Ein Umweg von drei Jahren

"Die allmählich aufdämmernde Erkenntnis von der Unrichtigkeit der alten Gravitations-Feldgleichungen hat mir letzten Herbst böse Zeiten bereitet", schrieb Einstein rückblickend am 1. Januar 1916: "Die jetzigen Gleichungen hatte ich im Wesentlichen schon vor drei Jahren zusammen mit Grossmann, der mich auf Riemanns Tensor aufmerksam machte, in Betracht gezogen. Da ich aber die formale Bedeutung […] nicht erkannt hatte, konnte ich keine Übersichtlichkeit erzielen und die Erhaltungssätze nicht beweisen. Ebensowenig konnte ich erkennen, dass die Newton’sche Theorie als erste Näherung darin enthalten war; ich glaubte sogar, das Gegenteil eingesehen zu haben. So geriet ich in den Urwald!"

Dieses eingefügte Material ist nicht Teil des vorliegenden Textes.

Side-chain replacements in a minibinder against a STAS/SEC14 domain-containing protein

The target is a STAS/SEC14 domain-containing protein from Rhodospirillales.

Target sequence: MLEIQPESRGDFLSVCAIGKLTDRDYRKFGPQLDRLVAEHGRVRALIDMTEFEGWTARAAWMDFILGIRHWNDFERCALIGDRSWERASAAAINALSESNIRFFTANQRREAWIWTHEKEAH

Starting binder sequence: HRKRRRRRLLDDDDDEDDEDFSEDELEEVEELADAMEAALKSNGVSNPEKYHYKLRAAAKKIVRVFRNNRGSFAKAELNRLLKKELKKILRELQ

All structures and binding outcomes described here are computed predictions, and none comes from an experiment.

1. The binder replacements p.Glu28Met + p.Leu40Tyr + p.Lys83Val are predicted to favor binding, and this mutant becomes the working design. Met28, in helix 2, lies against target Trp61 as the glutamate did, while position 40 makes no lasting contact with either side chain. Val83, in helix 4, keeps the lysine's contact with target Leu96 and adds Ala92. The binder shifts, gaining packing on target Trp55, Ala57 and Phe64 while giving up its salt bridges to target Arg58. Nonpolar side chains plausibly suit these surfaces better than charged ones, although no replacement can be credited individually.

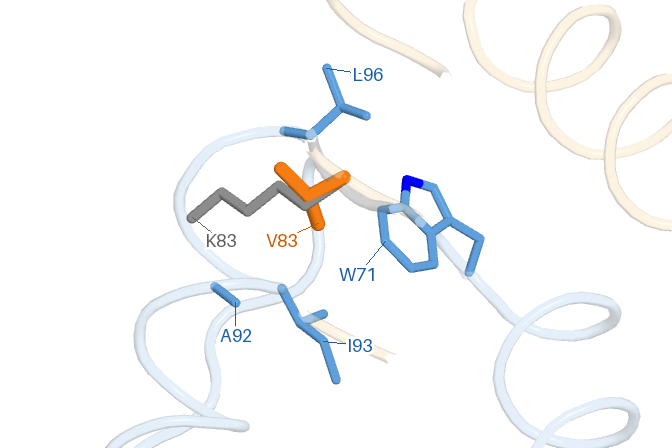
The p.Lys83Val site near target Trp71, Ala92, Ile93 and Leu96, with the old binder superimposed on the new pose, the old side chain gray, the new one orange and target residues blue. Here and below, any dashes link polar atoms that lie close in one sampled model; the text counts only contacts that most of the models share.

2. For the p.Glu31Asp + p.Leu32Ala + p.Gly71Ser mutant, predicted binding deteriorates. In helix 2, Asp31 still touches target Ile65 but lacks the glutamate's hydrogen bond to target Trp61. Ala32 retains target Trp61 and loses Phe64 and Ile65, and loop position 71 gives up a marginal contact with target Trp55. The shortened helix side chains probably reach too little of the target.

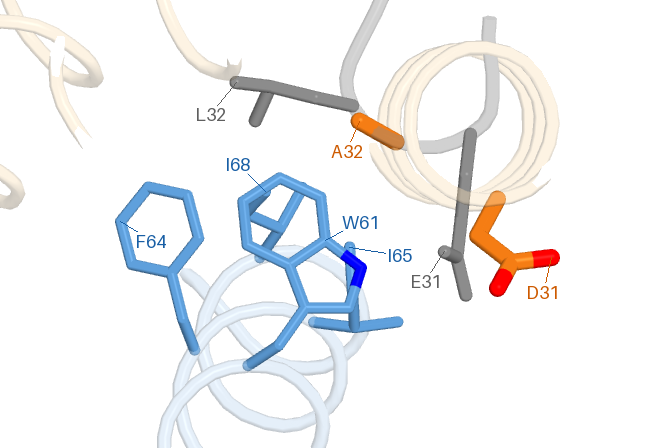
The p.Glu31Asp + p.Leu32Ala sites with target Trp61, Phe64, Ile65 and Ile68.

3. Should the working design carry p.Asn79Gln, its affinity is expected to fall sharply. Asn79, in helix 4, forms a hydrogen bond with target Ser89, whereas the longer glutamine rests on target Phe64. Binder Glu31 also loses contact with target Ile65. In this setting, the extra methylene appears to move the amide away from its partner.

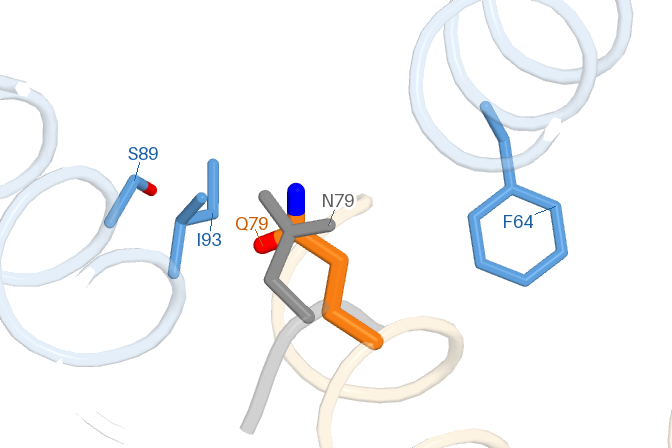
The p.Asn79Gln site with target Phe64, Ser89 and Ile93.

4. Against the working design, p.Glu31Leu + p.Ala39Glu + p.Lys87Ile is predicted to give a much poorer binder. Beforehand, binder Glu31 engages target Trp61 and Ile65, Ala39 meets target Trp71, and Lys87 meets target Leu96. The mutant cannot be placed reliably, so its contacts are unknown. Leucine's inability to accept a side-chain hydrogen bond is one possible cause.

Aus diesem Dschungel der Konfusionen hatte sich Einstein dann im Oktober und November wieder herausgewühlt. Es waren Wochen unsäglicher Anstrengungen.

Erkenntnisse im Wochentakt

Die ersten Arbeit, am 4. November zur Veröffentlichung eingereicht, umfasste neun Seiten und trug den schlichten Titel "Zur allgemeinen Relativitätstheorie". Darin gestand Einstein gleich auf der ersten Seite seinen "Irrtum" bezüglich seiner bisherigen Überzeugung, "das einzige Gravitationsgesetz gefunden zu haben", das dem verallgemeinerten Relativitätspostulat auch für beschleunigte Systeme genügt, und der Begründung dafür. Er habe vollständig das Vertrauen in diese Gleichung verloren und nach einem neuen Weg gesucht, so Einstein. "So gelangte ich zu der Forderung einer allgemeineren Kovarianz der Feldgleichungen zurück, von der ich vor drei Jahren, als ich zusammen mit meinem Freunde Grossmann arbeitete, nur mit schwerem Herzen abgegangen war. In der Tat waren wir damals der im nachfolgenden gegebenen Lösung des Problems bereits ganz nahe gekommen." Bevor Einstein dann die neuen Feldgleichungen der Gravitation ableitete, beendete er seine Einleitung mit einer für einen wissenschaftlichen Fachartikel geradezu überschäumenden Begeisterung: "Dem Zauber dieser Theorie wird sich kaum jemand entziehen können, der sie wirklich erfasst hat."

Einstein war also höchst erfreut zu seiner ursprünglichen Grundannahme zurückgekehrt, dass die grundlegenden Naturgesetze und mithin die Feldgleichungen der Relativitätstheorie in allen Koordinatensystemen dieselbe Form haben. Doch die neue Theorie hatte noch immer Defizite, wie Einstein bald erkennen musste. Zunächst versuchte er am 11. November in einem dreiseitigen "Nachtrag" zu seinem vorigen Artikel zu zeigen, "dass durch Einführung einer allerdings kühnen zusätzlichen Hypothese über die Struktur der Materie ein noch strafferer logischer Aufbau der Theorie erzielt werden kann."